What Makes a Great Story?
The question came up on one of my writer’s loops, “What makes a story a page-turner?” It’s a good question that sparked one of my own. “What makes a great story?”
As with anything, people are inclined to disagree on this question because writing is a subjective art. What one person loves, another finds boring. What one person hates, another can’t put down. In subjective art like this, beauty really is in the eye of the beholder.
However, there are some elements to a story that must be there, in my humble opinion, in order for a story to pass from mediocre or even good, to great. Here are the things I would look for in a story that I consider great.
First, I would look for characters that are as real as my best friend. People, whose lives are filled with all of the quirks and qualities we face as human beings, complete with stellar characteristics mingled with sometimes glaring, sometime subtle flaws. When I finish the story, I want to remember those characters by name, and if the book has really good characterization, those characters will become friends, to the point I might wish I could meet them in person.
Second, those characters must face impossible dilemmas. While their world might start out in seemingly pleasant circumstances, within the first chapter or shortly thereafter, they should come up again a catastrophe so large that they can see no possible way out. Like Adam and Eve in the Garden of Eden, they must look death in the face and realize that they have lost everything. The character carries a sense of hopelessness and sees no solution.
Third, the story must carry an underlying element of hope. While they go after every means available to them to fix this terrible problem, they must believe that there is indeed a solution. The best stories, in my opinion, are those where the character tries to solve the problem on their own, but they finally come to a place where they realize they are not an island, they need help. But the one who would help them must sacrifice something precious to do so. Or the characters themselves must sacrifice something in order to save someone else. There must be a redemptive quality to the story, something that shows that hope is not without sacrifice. Relief and redemption are not without cost.
A great story does not necessarily have to have a happy ending. But in most cases it will, or at the very least it will hold the promise of happier tomorrows. Again, that element of hope. To leave a reader hope-less, is to write a story that is forgettable – or at the very least the reader will wish they could forget it.

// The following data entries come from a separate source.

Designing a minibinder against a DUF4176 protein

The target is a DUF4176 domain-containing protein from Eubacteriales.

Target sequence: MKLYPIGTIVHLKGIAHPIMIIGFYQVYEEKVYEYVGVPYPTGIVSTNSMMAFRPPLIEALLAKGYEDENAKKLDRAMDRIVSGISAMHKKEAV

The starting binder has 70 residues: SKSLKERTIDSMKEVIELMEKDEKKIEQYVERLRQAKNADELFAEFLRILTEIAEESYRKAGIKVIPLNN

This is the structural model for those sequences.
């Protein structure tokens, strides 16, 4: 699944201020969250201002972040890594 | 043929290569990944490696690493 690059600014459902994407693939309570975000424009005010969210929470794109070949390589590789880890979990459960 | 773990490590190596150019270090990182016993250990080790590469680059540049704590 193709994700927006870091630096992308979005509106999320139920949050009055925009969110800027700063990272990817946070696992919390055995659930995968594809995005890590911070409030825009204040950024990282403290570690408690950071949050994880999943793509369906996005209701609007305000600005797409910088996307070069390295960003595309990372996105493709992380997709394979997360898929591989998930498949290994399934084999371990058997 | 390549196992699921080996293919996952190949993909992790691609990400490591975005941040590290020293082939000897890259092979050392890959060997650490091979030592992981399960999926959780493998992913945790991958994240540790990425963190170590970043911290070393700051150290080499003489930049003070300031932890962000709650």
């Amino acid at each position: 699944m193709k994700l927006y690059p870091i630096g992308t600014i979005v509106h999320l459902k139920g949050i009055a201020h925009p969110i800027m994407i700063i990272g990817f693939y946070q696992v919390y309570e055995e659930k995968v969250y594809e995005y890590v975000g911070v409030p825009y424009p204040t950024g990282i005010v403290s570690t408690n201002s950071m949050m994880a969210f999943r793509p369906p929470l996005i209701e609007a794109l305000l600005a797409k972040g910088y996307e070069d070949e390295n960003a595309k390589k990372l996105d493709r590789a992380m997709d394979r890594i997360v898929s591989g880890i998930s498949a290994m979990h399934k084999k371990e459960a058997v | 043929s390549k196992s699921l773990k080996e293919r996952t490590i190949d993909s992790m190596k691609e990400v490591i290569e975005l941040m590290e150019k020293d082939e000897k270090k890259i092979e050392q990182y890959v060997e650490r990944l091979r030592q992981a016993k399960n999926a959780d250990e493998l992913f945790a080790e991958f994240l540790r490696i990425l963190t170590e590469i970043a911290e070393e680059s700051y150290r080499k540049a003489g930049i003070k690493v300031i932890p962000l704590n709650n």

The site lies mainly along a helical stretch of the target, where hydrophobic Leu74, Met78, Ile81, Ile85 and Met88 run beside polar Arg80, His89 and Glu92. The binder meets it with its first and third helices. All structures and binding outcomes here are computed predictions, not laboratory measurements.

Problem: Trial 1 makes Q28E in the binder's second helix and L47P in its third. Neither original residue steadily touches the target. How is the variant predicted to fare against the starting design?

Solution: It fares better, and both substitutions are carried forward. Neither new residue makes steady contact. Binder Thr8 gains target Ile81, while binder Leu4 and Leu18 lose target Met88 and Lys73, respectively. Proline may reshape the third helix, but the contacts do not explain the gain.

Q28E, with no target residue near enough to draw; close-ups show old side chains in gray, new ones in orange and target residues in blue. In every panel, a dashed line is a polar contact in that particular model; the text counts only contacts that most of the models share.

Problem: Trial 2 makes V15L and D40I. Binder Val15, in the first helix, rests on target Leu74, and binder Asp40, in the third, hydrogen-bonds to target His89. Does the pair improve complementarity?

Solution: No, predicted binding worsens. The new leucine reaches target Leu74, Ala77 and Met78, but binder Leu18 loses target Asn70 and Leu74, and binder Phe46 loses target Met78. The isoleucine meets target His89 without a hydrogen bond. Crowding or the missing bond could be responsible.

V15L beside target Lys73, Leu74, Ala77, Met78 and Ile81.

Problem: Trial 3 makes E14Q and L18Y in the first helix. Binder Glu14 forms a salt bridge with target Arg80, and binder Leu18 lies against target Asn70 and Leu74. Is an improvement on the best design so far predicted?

To write a great story a writer works long and hard. It takes time to get to know those imaginary people floating in our heads. And whether we write by a detailed plot or seat of the pants, we must spend time thinking of impossible dilemmas to place in the paths of those characters. But I think the thing that will make any book stand out above the rest, is that element of deep, abiding hope, and passionate, sacrificial redemption.
The greatest Story ever told has both, and it will never be forgotten.